Postmodernism arose in the mid 1900’s and lasted, arguably, until approximately the end of the 20th century, which roughly correlates with the onset of the digital age and the ascendancy of the World Wide Web. In the book Electronic Literacy, by Scott Rettberg, we find that the pioneers of early HyperText literature were deeply rooted in the scholarly analysis of major players in the postmodern literature, such as Thomas Pynchon. Viewing the themes that carried over into their work, notably a willingness to play and subvert established precepts in literature, such as the role of the author, the narrative structure, and the base assumptions inherent to the form of media itself, it is easy to say that those early works of electronic literature were children of postmodern literature.
In particular we can look at Robert Coover’s The Babysitter, an example of postermodern literature that paves the way for later HyperText literature. In The Babysitter, Coover weaves an acid trip of a tale toys with perception, chronology, the reliability of the narrator, and the very expectations we have from a story. Each paragraph long chunk of text is isolated from the rest, visually, by a unique marker, taking the shape of an asterisk amidst a set of quotation marks, that cues the reader in that there is a greater degree of separation than a typical line break that we’d see in other works. Each paragraph seems to be a piece of the story, but stolen from some alternate timeline, jumping from one location to another, one character’s perspective to another, sometimes blending seamlessly between the inner thoughts and realities of a character and other times completely contradicting the events of other paragraphs. The result is a possibility storm, rapid fire imagery of causation stemming from the most minute of decisions. The ludicrous scene of a middle-age woman being shoved back into her butter lubricated-girdle is juxtaposed ironically but poignantly with scenes of rape as clothing is forcibly added in the former and removed in the latter, only to contrasted again with the seemingly innocent act of the babysitter changing the clothes of her wards. The other thus not only connects the story fragments chronologically, but ties them together thematically. This “stream of consciousness” flow between different scenes results in a poetic feel, the sharp transitions allowing for sharp effect, where the story doesn’t always feel literal, but still fraught with meaning.
Of course, all this is done with words on paper. The order of the fragments is stationary, and the reader, even as their brain is racing to piece together the story, is ultimately left in a passive role to be fed what the author gives them and find what meaning they can.
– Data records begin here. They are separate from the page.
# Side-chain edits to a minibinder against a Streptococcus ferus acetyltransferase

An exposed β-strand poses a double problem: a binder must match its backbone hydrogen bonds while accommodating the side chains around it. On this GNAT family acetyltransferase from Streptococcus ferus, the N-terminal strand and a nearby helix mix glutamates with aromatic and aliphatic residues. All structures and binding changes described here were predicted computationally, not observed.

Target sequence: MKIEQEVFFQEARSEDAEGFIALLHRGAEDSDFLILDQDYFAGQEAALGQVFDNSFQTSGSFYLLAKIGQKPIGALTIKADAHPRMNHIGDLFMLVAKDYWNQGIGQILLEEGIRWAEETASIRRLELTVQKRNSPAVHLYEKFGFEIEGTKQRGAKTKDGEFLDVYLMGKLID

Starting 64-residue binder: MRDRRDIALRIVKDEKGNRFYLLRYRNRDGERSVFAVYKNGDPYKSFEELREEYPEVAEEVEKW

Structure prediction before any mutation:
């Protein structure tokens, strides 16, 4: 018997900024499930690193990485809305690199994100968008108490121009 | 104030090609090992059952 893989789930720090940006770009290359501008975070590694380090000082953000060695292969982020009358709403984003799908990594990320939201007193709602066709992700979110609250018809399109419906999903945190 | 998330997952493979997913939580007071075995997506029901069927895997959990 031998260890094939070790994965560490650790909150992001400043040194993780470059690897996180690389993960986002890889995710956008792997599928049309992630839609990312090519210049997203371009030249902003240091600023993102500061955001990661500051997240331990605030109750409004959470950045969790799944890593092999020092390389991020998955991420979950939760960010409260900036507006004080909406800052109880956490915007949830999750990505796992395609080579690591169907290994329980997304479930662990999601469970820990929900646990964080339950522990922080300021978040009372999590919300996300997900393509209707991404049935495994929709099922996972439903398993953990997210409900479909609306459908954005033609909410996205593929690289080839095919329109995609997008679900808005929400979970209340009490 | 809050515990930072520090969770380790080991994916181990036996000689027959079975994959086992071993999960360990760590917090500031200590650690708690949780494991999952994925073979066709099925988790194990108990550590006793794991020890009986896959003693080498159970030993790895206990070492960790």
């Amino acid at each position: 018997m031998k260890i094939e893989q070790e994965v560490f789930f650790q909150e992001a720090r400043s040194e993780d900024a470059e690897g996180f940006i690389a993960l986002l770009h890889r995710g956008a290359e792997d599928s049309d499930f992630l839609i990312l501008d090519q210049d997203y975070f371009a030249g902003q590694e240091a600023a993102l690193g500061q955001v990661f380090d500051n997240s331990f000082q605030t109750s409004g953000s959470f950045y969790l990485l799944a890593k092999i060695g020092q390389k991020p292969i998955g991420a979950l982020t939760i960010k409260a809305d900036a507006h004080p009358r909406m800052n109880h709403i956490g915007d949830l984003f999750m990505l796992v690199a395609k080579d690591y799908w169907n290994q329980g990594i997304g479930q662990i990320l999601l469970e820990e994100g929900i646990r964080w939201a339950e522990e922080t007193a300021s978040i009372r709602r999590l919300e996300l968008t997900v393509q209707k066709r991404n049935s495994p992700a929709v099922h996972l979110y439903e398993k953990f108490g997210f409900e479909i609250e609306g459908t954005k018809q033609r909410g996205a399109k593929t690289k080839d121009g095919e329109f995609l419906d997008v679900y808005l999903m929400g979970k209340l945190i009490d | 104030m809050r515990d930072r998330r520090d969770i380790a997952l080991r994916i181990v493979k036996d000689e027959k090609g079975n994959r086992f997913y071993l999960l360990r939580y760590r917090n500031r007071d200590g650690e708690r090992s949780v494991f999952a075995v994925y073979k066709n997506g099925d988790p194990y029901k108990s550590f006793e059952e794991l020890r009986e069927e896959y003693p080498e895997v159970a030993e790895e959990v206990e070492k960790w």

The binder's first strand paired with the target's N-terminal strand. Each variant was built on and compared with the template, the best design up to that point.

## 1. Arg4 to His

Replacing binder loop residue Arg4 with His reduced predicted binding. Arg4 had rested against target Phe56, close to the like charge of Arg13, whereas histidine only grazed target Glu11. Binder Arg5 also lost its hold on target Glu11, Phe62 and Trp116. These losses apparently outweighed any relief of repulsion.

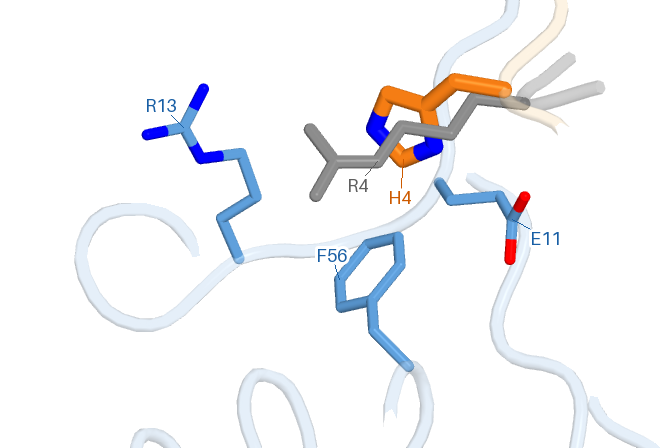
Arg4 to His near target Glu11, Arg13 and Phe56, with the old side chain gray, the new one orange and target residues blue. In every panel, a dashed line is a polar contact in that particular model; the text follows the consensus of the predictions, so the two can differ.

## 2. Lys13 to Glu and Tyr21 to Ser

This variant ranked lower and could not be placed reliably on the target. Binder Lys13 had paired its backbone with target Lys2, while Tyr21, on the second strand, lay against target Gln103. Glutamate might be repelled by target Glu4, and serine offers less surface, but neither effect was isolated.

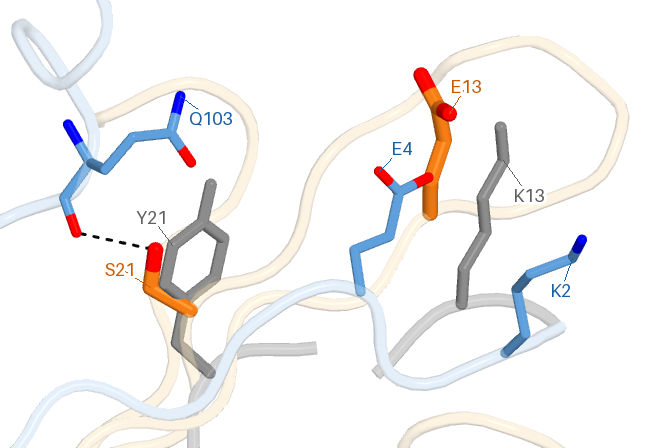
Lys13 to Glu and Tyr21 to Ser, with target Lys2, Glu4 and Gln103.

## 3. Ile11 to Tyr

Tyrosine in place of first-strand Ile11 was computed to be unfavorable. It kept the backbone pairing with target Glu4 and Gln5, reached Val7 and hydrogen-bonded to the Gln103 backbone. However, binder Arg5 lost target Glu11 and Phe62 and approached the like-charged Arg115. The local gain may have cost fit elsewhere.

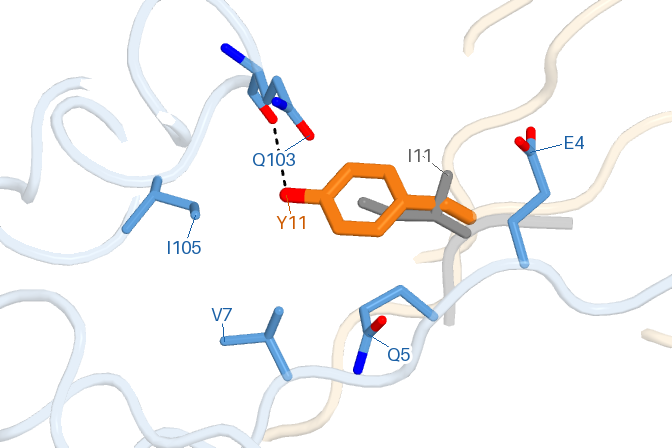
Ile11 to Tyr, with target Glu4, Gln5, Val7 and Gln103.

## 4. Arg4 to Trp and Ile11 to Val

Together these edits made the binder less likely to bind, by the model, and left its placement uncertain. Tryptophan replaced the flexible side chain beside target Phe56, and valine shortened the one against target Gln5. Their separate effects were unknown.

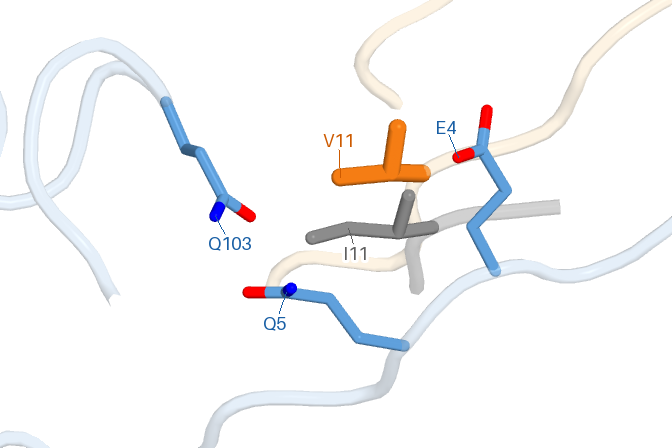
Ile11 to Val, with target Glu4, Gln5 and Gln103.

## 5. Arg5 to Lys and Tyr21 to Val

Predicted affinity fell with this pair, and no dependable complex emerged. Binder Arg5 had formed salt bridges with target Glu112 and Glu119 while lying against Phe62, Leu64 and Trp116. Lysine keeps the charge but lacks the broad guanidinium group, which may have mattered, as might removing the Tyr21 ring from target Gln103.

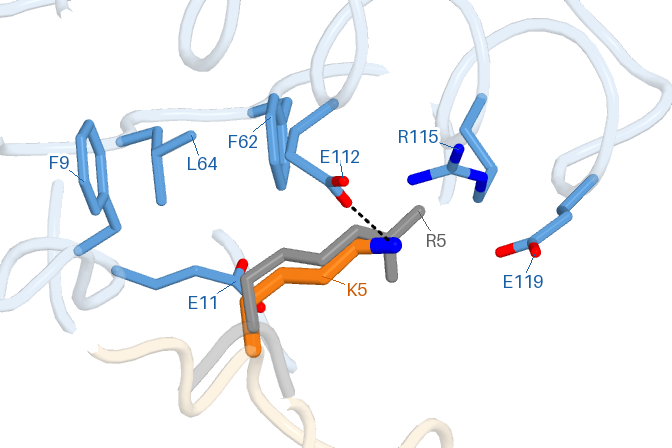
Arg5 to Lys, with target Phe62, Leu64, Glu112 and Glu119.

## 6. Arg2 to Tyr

What would the story have been like if Coover had made is creation in HyperText? The jumping between different timelines and simultaneous events at multiple locations could lend itself well to the medium, but would the effect be the same? Is the disorientation, the lack of control in the reader essential to the story? What extra level could be attained by adding multi-media, imagery, sound to add to the immersion of the experience? I think these were the sort of questions that drove HyperText authors to carry the same playfulness, the willingness to play with their tools and their medium into the digital age. Postermodernism gave us the permission leave behind traditional norms of literature, to challenge its limitations and create something new, and we’re still just seeing the beginning.